*** Opening of RECORDS ***

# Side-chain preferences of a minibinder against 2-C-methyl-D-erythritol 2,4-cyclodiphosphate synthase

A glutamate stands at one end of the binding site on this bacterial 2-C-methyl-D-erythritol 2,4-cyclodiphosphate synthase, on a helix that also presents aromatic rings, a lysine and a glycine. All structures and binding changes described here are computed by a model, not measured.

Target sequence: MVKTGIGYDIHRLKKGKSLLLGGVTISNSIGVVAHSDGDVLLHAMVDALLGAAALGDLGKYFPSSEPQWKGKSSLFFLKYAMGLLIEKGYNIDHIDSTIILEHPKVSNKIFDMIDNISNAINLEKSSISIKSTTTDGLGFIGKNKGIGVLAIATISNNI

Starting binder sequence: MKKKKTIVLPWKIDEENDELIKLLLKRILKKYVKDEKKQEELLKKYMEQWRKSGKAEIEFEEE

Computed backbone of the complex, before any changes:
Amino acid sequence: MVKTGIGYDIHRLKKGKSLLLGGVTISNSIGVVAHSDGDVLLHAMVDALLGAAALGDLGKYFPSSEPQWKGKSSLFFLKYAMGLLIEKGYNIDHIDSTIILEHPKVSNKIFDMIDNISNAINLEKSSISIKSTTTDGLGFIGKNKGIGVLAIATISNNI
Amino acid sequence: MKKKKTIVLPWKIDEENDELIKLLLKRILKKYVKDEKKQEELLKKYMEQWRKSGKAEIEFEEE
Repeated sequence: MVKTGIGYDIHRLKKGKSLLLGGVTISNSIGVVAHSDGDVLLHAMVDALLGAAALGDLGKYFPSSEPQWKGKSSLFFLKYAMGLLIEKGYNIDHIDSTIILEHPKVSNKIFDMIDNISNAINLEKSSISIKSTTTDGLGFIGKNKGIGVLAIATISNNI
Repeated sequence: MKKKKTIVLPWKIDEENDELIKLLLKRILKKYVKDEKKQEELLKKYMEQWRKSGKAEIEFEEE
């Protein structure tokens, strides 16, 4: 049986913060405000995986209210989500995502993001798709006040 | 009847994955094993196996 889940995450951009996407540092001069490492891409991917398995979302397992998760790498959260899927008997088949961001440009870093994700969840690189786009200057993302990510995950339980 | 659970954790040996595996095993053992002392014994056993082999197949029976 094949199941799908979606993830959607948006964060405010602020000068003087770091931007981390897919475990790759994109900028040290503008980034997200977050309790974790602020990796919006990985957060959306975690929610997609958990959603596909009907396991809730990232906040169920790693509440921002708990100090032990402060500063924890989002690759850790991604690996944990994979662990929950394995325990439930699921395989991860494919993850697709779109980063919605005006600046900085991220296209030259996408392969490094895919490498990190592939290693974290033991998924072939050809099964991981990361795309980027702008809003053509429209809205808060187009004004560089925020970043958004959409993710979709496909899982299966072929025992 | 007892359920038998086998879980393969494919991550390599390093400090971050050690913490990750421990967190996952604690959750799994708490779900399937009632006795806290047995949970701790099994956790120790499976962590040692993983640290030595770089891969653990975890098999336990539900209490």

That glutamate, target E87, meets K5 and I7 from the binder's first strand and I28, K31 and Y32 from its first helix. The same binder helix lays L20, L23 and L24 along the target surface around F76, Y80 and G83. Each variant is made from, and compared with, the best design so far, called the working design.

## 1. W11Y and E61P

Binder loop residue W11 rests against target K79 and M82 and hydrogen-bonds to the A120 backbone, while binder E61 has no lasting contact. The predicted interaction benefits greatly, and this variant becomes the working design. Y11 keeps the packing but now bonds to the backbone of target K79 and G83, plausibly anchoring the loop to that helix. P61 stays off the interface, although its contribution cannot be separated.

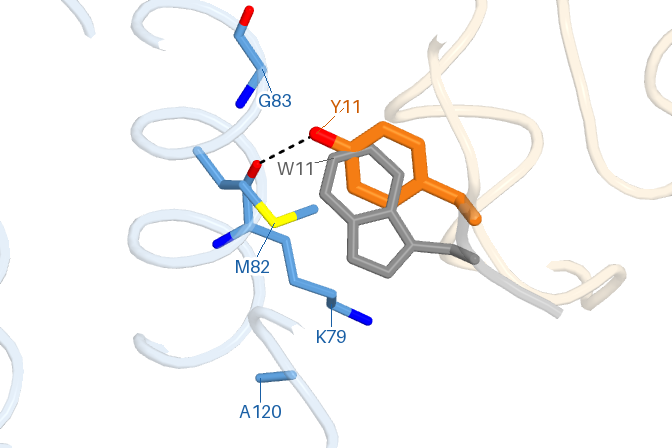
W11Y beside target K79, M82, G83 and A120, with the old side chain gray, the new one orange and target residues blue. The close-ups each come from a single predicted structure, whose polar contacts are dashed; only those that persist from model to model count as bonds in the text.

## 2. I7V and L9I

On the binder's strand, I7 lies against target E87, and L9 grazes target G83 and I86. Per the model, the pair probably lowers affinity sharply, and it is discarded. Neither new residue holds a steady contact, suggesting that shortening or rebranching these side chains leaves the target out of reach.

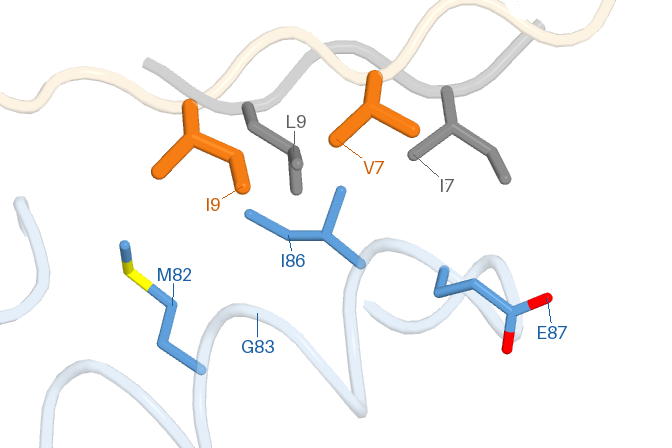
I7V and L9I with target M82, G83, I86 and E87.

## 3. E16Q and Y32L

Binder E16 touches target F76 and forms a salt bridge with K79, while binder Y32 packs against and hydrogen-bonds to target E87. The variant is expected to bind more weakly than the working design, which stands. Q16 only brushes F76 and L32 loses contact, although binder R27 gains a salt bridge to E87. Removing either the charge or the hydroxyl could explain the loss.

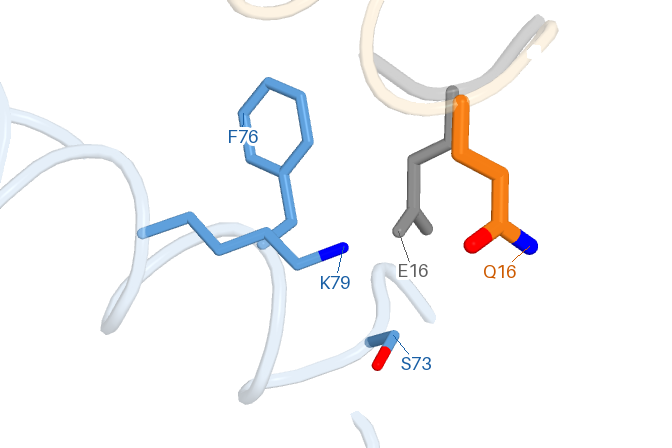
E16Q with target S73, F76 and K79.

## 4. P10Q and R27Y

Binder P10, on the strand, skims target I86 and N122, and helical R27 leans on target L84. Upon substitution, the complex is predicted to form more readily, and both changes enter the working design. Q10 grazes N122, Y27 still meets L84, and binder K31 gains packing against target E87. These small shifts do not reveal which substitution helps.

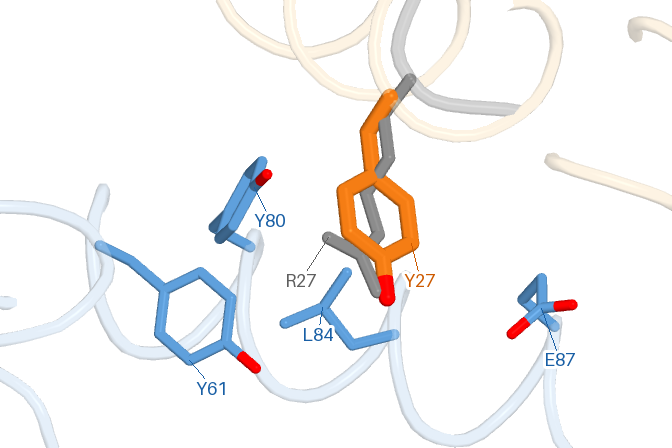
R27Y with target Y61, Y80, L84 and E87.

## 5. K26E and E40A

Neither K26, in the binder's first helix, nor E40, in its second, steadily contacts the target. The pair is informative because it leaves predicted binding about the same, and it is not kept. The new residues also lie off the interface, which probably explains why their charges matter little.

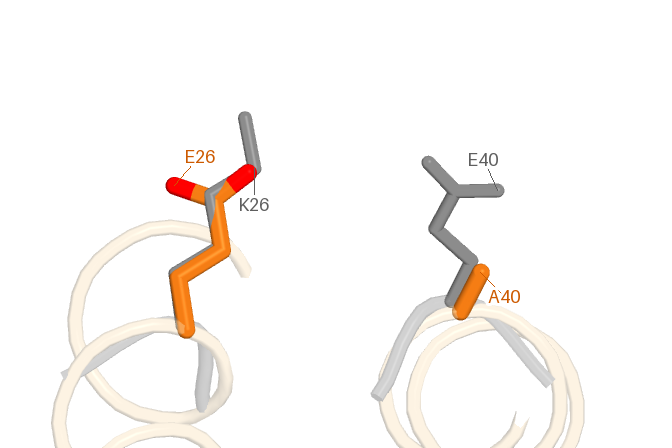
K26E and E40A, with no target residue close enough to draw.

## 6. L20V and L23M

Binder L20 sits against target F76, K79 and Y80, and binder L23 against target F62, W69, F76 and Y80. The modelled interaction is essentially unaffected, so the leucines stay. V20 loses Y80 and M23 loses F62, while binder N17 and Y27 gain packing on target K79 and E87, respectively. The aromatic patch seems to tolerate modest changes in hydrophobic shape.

*** Close of RECORDS ***
*** Opening of RECORDS ***

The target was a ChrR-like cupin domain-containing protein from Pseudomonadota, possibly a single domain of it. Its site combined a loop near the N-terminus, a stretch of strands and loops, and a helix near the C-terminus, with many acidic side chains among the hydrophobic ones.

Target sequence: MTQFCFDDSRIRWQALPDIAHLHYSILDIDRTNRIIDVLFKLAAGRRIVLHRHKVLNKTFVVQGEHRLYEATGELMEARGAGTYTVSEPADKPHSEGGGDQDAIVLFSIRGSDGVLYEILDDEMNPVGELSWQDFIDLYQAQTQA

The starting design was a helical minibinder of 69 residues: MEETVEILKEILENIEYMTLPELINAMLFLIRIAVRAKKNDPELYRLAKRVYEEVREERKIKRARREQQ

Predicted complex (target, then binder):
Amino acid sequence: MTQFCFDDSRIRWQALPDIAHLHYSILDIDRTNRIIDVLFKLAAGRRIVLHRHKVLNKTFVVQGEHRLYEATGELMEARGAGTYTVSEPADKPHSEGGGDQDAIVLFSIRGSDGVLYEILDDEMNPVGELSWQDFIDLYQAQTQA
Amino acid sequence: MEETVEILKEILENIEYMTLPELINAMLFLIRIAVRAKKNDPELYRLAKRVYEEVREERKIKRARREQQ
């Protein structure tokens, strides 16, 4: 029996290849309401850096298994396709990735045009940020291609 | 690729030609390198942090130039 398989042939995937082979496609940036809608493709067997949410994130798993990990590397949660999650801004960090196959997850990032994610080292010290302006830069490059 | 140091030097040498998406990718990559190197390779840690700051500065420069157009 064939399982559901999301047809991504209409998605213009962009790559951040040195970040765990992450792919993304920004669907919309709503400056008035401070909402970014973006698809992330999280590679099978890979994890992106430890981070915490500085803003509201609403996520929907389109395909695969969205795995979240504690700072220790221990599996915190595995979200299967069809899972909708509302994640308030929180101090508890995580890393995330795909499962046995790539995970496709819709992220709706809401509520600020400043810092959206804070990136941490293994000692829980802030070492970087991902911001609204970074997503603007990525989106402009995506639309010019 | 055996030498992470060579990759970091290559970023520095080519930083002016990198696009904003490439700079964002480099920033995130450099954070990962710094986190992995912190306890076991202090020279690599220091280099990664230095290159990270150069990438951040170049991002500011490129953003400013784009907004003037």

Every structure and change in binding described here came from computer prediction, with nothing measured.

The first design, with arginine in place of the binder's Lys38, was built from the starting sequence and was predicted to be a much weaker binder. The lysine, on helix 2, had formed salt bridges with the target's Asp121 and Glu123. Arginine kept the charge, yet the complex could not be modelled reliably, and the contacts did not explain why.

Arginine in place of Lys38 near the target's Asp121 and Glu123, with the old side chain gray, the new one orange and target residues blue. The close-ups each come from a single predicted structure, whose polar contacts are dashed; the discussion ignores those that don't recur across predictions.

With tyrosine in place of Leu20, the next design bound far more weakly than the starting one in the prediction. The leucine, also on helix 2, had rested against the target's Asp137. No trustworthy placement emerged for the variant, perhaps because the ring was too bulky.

*** Close of RECORDS ***
*** Opening of RECORDS ***

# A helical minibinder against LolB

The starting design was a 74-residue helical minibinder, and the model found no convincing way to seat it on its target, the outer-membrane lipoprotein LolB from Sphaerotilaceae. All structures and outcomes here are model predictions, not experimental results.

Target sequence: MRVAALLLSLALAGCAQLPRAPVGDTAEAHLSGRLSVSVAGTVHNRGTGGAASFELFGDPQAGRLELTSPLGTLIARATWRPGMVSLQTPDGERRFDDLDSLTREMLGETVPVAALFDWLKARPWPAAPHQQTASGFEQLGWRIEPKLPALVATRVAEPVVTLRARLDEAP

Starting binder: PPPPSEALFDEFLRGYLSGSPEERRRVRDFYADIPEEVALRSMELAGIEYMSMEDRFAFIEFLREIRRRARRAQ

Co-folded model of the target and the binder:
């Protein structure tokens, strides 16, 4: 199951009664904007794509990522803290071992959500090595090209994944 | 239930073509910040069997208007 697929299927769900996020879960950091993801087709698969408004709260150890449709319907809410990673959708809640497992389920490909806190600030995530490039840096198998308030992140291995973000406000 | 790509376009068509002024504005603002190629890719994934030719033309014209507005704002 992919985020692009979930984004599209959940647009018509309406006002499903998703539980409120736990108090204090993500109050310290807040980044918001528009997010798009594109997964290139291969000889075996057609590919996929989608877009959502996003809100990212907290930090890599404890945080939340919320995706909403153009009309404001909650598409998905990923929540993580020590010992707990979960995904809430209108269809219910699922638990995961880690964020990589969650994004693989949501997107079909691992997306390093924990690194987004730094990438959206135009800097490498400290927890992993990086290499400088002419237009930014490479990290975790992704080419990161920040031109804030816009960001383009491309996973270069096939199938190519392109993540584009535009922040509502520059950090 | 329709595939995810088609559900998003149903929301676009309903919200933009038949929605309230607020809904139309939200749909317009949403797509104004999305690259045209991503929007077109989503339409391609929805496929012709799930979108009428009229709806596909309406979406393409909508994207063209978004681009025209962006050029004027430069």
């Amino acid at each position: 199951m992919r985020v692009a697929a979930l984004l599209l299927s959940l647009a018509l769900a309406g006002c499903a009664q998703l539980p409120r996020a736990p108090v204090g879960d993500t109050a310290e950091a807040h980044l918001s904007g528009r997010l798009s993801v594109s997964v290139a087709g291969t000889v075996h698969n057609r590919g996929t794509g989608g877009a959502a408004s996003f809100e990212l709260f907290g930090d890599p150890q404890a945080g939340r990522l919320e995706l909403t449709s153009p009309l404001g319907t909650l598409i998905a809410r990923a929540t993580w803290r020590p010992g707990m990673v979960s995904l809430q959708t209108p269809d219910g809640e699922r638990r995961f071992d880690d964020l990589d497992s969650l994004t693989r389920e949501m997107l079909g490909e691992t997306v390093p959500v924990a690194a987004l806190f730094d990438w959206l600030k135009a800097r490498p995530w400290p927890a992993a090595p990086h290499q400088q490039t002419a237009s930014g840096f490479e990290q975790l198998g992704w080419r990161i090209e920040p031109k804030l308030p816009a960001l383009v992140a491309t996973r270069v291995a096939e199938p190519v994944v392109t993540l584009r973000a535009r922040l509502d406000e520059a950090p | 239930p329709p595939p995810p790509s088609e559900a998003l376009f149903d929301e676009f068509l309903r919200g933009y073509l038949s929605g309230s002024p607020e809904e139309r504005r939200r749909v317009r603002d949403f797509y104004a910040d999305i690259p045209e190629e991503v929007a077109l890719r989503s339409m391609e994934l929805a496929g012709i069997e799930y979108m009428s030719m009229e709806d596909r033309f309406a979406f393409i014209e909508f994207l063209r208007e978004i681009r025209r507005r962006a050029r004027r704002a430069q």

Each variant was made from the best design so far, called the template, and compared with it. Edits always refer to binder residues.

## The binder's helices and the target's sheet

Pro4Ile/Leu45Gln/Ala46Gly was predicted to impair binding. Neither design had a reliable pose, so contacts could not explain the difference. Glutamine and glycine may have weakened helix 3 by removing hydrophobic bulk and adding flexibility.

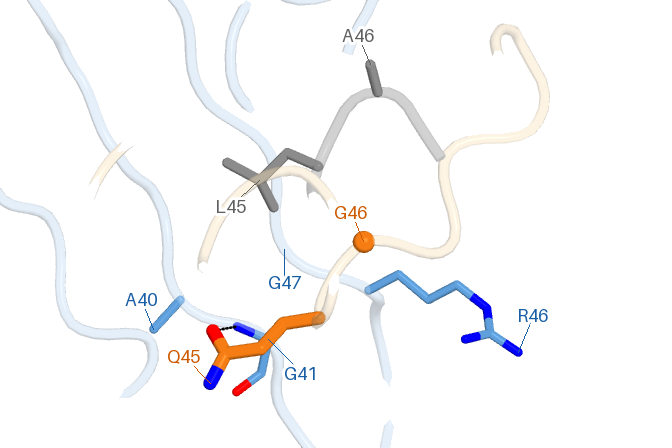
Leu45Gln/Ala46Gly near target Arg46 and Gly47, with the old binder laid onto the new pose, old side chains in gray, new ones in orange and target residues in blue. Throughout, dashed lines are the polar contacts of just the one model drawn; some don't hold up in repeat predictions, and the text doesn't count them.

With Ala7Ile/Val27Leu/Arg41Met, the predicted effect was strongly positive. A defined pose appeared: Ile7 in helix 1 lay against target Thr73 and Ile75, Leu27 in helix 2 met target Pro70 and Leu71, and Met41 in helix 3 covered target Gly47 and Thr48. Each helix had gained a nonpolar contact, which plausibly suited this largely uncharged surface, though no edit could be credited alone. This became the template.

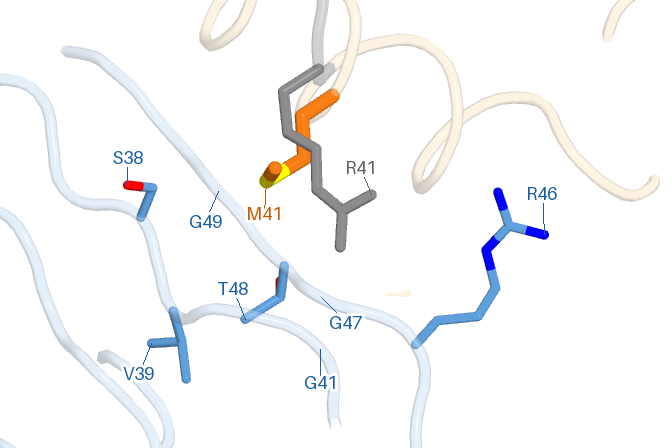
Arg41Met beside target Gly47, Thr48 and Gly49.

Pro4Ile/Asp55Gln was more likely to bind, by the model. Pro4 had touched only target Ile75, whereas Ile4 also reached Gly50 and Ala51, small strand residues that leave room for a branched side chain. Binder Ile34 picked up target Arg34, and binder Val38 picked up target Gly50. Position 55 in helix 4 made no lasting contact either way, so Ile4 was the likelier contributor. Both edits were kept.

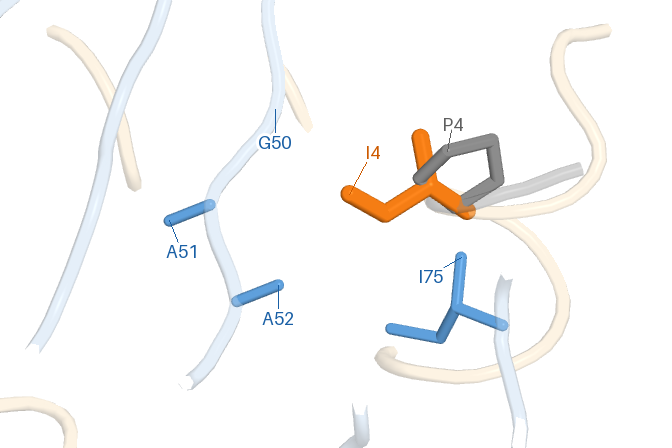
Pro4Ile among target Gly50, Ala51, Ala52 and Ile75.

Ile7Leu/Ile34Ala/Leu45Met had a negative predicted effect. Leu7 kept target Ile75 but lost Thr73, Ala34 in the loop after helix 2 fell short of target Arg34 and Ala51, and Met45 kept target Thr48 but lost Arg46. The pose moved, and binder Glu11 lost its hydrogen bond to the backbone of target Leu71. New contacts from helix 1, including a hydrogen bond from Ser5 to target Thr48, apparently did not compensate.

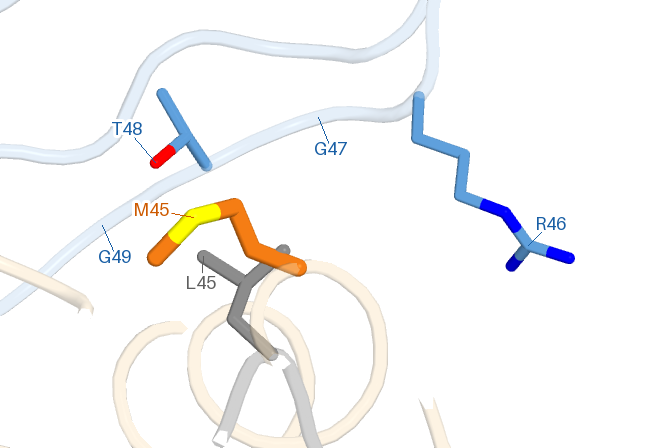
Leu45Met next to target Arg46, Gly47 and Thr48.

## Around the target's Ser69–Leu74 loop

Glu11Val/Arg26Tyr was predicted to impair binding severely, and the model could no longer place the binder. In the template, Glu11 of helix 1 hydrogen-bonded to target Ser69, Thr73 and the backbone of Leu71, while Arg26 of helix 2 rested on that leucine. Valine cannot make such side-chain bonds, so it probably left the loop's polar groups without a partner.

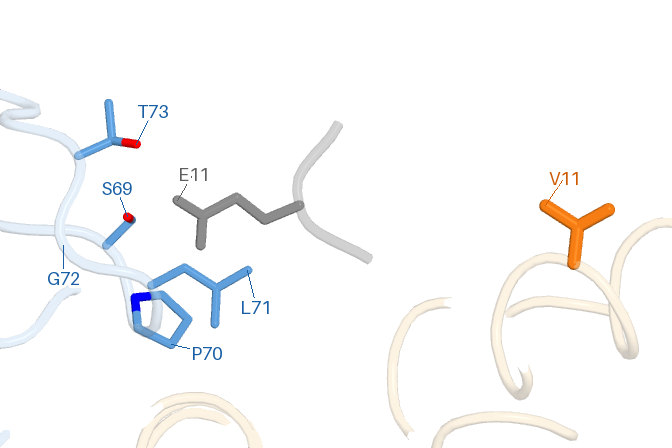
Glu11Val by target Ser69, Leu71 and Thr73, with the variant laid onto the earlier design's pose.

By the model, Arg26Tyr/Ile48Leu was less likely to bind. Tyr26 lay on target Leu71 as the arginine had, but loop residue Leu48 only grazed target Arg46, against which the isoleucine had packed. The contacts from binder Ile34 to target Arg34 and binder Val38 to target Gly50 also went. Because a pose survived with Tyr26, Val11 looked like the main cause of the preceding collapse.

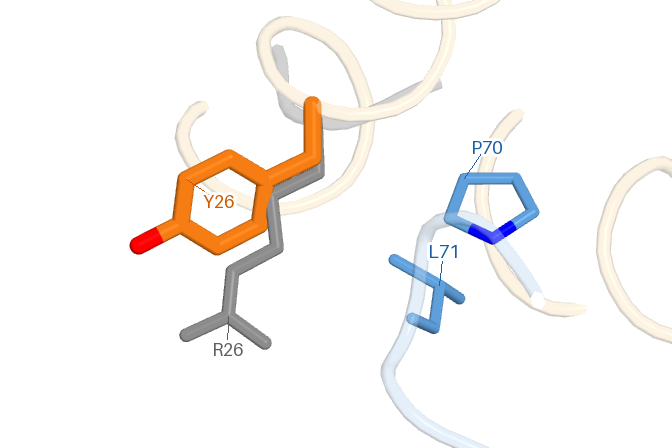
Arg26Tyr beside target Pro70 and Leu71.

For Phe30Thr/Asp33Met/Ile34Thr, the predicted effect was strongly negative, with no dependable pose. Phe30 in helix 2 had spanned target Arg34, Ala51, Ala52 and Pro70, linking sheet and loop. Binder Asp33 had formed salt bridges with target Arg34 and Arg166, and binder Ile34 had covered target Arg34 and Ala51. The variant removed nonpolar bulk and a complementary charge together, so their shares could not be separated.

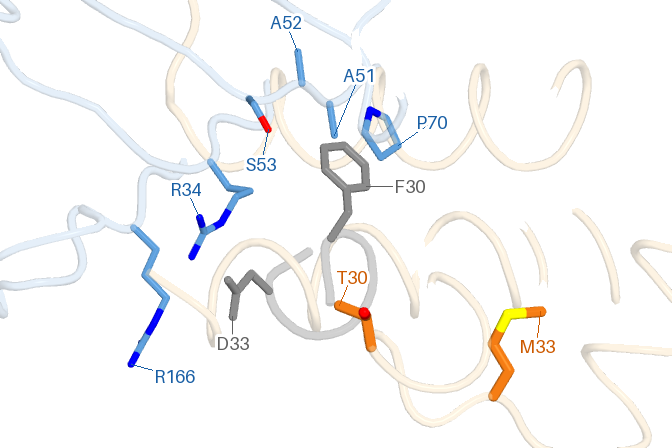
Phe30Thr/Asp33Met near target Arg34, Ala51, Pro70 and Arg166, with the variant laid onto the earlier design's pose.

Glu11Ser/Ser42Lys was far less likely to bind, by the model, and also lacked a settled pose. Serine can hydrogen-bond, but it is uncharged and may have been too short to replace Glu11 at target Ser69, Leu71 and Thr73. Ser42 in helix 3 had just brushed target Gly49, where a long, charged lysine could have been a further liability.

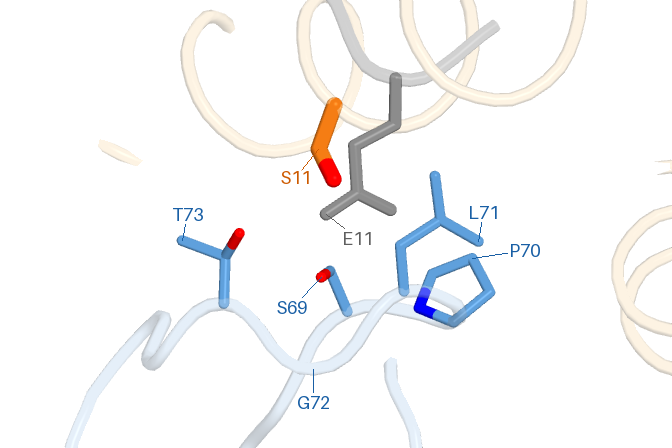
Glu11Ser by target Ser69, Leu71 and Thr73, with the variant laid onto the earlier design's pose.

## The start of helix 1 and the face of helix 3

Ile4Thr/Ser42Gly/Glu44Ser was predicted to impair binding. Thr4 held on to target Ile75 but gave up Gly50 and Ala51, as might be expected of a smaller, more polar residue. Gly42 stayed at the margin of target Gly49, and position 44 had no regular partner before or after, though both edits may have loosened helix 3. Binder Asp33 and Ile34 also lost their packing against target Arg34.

*** Close of RECORDS ***

» **TASK PROMPT**: With the pictures omitted, restate word for word the lines above from the line that has "Arg41Met beside target" up to and including the line that has "## Around the target's Ser69–Leu74 loop", and no other lines.

» **WORKED SOLUTION**:
Arg41Met beside target Gly47, Thr48 and Gly49.

Pro4Ile/Asp55Gln was more likely to bind, by the model. Pro4 had touched only target Ile75, whereas Ile4 also reached Gly50 and Ala51, small strand residues that leave room for a branched side chain. Binder Ile34 picked up target Arg34, and binder Val38 picked up target Gly50. Position 55 in helix 4 made no lasting contact either way, so Ile4 was the likelier contributor. Both edits were kept.

Pro4Ile among target Gly50, Ala51, Ala52 and Ile75.

Ile7Leu/Ile34Ala/Leu45Met had a negative predicted effect. Leu7 kept target Ile75 but lost Thr73, Ala34 in the loop after helix 2 fell short of target Arg34 and Ala51, and Met45 kept target Thr48 but lost Arg46. The pose moved, and binder Glu11 lost its hydrogen bond to the backbone of target Leu71. New contacts from helix 1, including a hydrogen bond from Ser5 to target Thr48, apparently did not compensate.

Leu45Met next to target Arg46, Gly47 and Thr48.

## Around the target's Ser69–Leu74 loop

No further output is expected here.